◆ **Exercise**
The reply should hold every line of the data below, unchanged, and none of the pictures.

◆ **Data records**
Segment Open
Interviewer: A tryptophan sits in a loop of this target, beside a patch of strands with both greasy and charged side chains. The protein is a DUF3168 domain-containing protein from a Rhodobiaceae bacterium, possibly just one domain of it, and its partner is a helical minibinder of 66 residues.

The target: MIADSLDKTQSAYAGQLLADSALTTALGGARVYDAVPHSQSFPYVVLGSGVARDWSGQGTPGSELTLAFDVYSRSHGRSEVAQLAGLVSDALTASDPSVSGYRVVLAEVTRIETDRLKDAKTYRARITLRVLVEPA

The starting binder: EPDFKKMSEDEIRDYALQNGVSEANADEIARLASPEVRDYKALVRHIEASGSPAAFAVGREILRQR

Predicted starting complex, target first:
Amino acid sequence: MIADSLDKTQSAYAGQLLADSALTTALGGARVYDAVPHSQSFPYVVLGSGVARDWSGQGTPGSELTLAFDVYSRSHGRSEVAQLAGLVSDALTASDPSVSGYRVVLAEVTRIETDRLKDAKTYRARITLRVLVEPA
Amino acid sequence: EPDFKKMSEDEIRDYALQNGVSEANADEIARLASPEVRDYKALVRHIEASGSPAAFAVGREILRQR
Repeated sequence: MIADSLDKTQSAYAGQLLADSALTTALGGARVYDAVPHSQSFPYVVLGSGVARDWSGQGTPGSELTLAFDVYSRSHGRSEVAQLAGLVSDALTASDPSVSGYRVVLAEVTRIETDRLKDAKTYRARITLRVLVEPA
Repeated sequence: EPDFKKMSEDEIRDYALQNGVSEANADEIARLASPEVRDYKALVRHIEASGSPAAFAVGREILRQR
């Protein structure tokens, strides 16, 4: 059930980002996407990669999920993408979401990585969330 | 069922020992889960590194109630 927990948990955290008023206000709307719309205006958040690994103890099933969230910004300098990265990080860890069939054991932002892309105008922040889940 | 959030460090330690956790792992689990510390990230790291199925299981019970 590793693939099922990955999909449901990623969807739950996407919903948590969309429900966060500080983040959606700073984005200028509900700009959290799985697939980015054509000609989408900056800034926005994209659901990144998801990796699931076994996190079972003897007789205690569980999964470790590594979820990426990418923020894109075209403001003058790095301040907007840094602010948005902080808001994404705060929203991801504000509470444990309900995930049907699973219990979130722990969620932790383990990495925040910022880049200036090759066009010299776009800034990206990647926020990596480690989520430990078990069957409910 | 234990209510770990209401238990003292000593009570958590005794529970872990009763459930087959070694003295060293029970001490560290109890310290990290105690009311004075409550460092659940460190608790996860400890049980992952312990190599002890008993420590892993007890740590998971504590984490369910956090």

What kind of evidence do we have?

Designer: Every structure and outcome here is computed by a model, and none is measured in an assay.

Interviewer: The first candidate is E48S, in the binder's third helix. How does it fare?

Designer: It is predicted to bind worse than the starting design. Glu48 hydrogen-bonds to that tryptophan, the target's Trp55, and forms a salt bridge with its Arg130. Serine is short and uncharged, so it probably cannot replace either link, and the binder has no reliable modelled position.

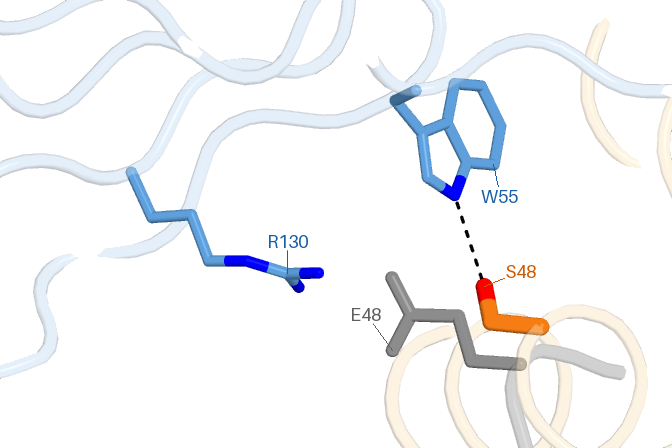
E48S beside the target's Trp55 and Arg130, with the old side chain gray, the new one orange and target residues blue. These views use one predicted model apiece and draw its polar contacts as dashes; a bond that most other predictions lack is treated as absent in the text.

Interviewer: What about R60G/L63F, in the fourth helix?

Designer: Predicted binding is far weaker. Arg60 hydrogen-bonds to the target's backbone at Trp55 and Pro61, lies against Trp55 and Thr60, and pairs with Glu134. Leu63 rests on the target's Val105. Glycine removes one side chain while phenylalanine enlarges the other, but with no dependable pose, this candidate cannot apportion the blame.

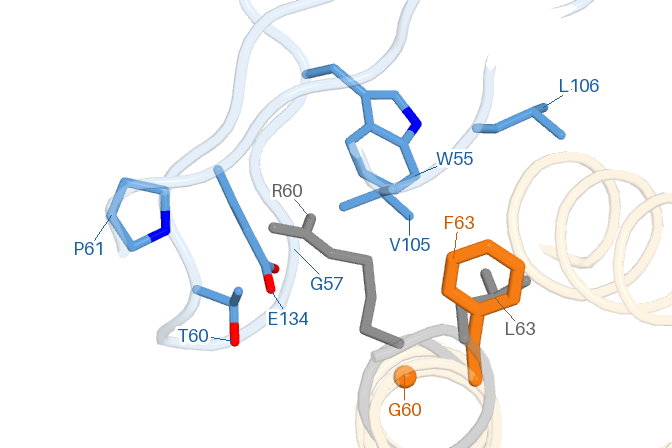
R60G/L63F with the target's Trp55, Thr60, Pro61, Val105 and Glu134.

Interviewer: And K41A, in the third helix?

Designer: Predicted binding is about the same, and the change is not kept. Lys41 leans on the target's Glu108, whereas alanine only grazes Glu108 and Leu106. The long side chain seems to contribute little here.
Segment Closed
◆ **Completed task**
Interviewer: A tryptophan sits in a loop of this target, beside a patch of strands with both greasy and charged side chains. The protein is a DUF3168 domain-containing protein from a Rhodobiaceae bacterium, possibly just one domain of it, and its partner is a helical minibinder of 66 residues.

The target: MIADSLDKTQSAYAGQLLADSALTTALGGARVYDAVPHSQSFPYVVLGSGVARDWSGQGTPGSELTLAFDVYSRSHGRSEVAQLAGLVSDALTASDPSVSGYRVVLAEVTRIETDRLKDAKTYRARITLRVLVEPA

The starting binder: EPDFKKMSEDEIRDYALQNGVSEANADEIARLASPEVRDYKALVRHIEASGSPAAFAVGREILRQR

Predicted starting complex, target first:
Amino acid sequence: MIADSLDKTQSAYAGQLLADSALTTALGGARVYDAVPHSQSFPYVVLGSGVARDWSGQGTPGSELTLAFDVYSRSHGRSEVAQLAGLVSDALTASDPSVSGYRVVLAEVTRIETDRLKDAKTYRARITLRVLVEPA
Amino acid sequence: EPDFKKMSEDEIRDYALQNGVSEANADEIARLASPEVRDYKALVRHIEASGSPAAFAVGREILRQR
Repeated sequence: MIADSLDKTQSAYAGQLLADSALTTALGGARVYDAVPHSQSFPYVVLGSGVARDWSGQGTPGSELTLAFDVYSRSHGRSEVAQLAGLVSDALTASDPSVSGYRVVLAEVTRIETDRLKDAKTYRARITLRVLVEPA
Repeated sequence: EPDFKKMSEDEIRDYALQNGVSEANADEIARLASPEVRDYKALVRHIEASGSPAAFAVGREILRQR
């Protein structure tokens, strides 16, 4: 059930980002996407990669999920993408979401990585969330 | 069922020992889960590194109630 927990948990955290008023206000709307719309205006958040690994103890099933969230910004300098990265990080860890069939054991932002892309105008922040889940 | 959030460090330690956790792992689990510390990230790291199925299981019970 590793693939099922990955999909449901990623969807739950996407919903948590969309429900966060500080983040959606700073984005200028509900700009959290799985697939980015054509000609989408900056800034926005994209659901990144998801990796699931076994996190079972003897007789205690569980999964470790590594979820990426990418923020894109075209403001003058790095301040907007840094602010948005902080808001994404705060929203991801504000509470444990309900995930049907699973219990979130722990969620932790383990990495925040910022880049200036090759066009010299776009800034990206990647926020990596480690989520430990078990069957409910 | 234990209510770990209401238990003292000593009570958590005794529970872990009763459930087959070694003295060293029970001490560290109890310290990290105690009311004075409550460092659940460190608790996860400890049980992952312990190599002890008993420590892993007890740590998971504590984490369910956090």

What kind of evidence do we have?

Designer: Every structure and outcome here is computed by a model, and none is measured in an assay.

Interviewer: The first candidate is E48S, in the binder's third helix. How does it fare?

Designer: It is predicted to bind worse than the starting design. Glu48 hydrogen-bonds to that tryptophan, the target's Trp55, and forms a salt bridge with its Arg130. Serine is short and uncharged, so it probably cannot replace either link, and the binder has no reliable modelled position.

E48S beside the target's Trp55 and Arg130, with the old side chain gray, the new one orange and target residues blue. These views use one predicted model apiece and draw its polar contacts as dashes; a bond that most other predictions lack is treated as absent in the text.

Interviewer: What about R60G/L63F, in the fourth helix?

Designer: Predicted binding is far weaker. Arg60 hydrogen-bonds to the target's backbone at Trp55 and Pro61, lies against Trp55 and Thr60, and pairs with Glu134. Leu63 rests on the target's Val105. Glycine removes one side chain while phenylalanine enlarges the other, but with no dependable pose, this candidate cannot apportion the blame.

R60G/L63F with the target's Trp55, Thr60, Pro61, Val105 and Glu134.

Interviewer: And K41A, in the third helix?

Designer: Predicted binding is about the same, and the change is not kept. Lys41 leans on the target's Glu108, whereas alanine only grazes Glu108 and Leu106. The long side chain seems to contribute little here.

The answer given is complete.